[WHAT TO DO]:
Only the lines below starting at the one that contains "Tyrosine in place of light-chain Asp94, with" and ending at the one that contains "Client: Suppose we" are to be reproduced, exactly and with both ends kept.

(Records from a collection)
"""
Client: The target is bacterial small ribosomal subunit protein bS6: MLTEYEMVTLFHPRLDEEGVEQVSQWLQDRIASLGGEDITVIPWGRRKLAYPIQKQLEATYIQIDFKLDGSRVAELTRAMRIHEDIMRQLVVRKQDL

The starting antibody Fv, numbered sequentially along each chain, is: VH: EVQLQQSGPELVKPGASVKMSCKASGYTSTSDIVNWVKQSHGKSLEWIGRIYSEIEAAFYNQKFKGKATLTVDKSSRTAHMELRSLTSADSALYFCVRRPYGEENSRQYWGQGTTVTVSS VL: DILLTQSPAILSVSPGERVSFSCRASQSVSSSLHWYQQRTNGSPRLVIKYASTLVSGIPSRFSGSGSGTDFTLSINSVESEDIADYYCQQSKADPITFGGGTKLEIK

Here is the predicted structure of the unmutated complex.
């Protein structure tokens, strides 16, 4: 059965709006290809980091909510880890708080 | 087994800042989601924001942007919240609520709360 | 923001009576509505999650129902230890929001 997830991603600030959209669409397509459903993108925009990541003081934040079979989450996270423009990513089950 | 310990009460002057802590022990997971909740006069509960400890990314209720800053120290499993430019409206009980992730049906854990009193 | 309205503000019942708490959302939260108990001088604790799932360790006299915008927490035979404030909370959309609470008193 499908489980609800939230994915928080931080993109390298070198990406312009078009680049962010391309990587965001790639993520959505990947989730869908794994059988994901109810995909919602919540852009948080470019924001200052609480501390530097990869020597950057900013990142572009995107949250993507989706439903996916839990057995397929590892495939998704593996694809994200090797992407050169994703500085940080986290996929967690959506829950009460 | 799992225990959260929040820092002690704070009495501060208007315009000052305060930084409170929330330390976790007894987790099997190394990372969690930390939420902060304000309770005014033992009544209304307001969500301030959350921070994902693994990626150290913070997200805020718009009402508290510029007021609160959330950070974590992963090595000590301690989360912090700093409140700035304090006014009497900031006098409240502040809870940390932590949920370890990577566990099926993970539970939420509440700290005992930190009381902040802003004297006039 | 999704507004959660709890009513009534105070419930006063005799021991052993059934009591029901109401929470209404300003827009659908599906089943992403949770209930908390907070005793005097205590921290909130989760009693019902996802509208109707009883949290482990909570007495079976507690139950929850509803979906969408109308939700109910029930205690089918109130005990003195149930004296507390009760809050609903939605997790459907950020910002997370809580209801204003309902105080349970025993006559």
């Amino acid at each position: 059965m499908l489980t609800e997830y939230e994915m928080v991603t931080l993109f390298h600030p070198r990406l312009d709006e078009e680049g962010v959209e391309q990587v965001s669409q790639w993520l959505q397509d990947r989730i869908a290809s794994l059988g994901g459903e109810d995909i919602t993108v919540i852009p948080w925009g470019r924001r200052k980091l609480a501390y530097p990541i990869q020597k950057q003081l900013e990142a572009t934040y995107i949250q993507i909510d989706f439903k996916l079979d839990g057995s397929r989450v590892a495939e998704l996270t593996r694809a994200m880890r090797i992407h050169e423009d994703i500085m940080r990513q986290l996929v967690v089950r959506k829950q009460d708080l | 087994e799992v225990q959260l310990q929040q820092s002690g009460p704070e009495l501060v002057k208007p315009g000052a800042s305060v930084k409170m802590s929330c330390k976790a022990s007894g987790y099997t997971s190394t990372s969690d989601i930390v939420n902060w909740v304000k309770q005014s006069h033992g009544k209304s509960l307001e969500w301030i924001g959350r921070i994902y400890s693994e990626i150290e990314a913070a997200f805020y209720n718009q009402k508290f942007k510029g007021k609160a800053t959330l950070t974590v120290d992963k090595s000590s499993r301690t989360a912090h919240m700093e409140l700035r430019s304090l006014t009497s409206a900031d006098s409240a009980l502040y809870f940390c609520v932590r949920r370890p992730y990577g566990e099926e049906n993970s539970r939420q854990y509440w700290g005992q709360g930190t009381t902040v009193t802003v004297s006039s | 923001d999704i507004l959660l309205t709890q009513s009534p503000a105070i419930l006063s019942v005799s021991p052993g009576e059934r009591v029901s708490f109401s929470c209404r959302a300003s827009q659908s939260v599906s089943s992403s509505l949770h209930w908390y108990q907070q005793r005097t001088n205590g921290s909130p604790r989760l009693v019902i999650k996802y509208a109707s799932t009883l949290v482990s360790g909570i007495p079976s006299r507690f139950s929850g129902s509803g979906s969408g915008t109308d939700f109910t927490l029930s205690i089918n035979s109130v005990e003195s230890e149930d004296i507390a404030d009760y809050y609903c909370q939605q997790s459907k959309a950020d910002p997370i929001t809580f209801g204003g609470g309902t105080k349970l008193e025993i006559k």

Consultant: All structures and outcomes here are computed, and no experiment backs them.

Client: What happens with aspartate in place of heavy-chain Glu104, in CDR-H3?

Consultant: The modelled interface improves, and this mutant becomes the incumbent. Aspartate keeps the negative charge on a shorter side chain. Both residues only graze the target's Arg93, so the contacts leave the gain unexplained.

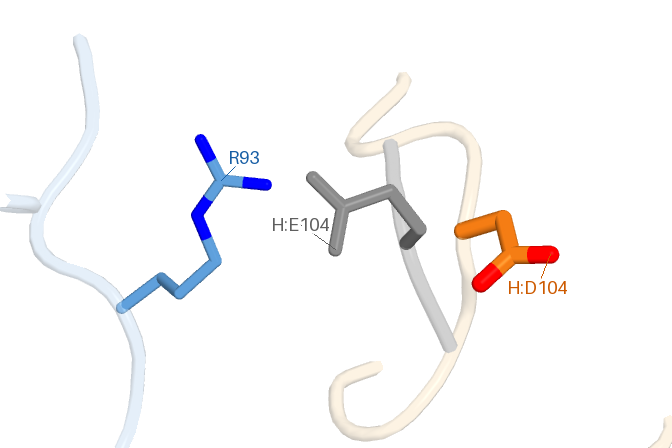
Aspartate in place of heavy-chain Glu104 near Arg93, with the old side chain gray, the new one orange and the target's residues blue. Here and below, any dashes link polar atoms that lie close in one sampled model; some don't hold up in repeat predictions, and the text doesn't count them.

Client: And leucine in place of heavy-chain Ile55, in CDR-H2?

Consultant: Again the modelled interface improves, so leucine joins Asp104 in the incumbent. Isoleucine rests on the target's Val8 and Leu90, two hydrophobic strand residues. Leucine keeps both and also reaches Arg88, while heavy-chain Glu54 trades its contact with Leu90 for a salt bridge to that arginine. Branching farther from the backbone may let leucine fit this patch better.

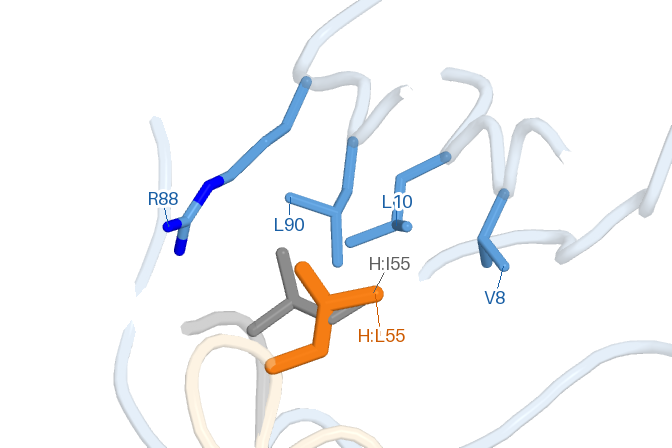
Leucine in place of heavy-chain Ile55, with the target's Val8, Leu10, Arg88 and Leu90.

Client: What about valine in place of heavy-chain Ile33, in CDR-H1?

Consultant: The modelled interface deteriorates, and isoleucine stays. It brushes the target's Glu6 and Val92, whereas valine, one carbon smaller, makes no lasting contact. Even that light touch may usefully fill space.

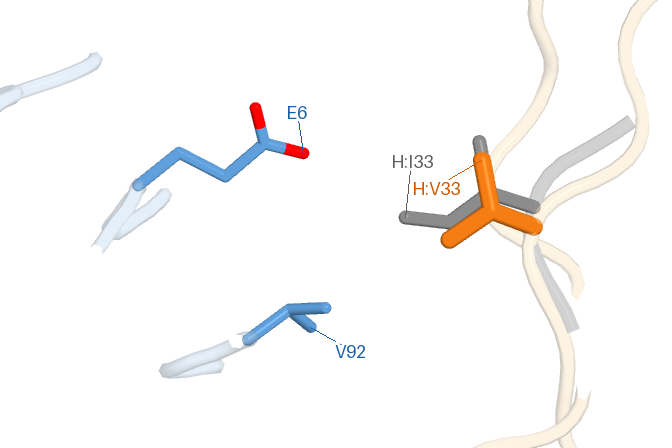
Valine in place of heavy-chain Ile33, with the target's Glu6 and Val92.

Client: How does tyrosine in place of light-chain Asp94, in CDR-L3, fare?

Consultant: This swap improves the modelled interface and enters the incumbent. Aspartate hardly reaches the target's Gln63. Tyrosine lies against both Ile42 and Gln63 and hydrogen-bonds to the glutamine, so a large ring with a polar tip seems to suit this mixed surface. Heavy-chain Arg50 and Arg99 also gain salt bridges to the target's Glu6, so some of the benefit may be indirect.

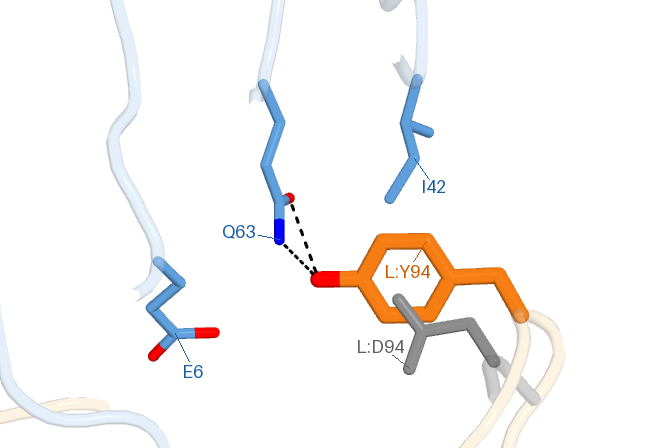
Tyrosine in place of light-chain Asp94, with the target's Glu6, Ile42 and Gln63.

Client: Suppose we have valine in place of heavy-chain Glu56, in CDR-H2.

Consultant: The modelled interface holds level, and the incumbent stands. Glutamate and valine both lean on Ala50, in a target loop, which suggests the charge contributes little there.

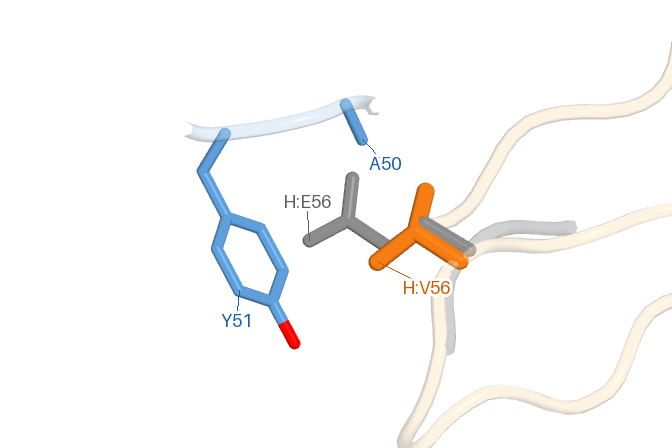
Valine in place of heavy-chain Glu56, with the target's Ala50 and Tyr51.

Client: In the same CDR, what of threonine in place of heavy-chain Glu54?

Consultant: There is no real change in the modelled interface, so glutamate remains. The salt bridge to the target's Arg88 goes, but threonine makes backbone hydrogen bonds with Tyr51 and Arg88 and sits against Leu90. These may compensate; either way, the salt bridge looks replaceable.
"""
[TASK ANSWER]:
Tyrosine in place of light-chain Asp94, with the target's Glu6, Ile42 and Gln63.

Client: Suppose we have valine in place of heavy-chain Glu56, in CDR-H2.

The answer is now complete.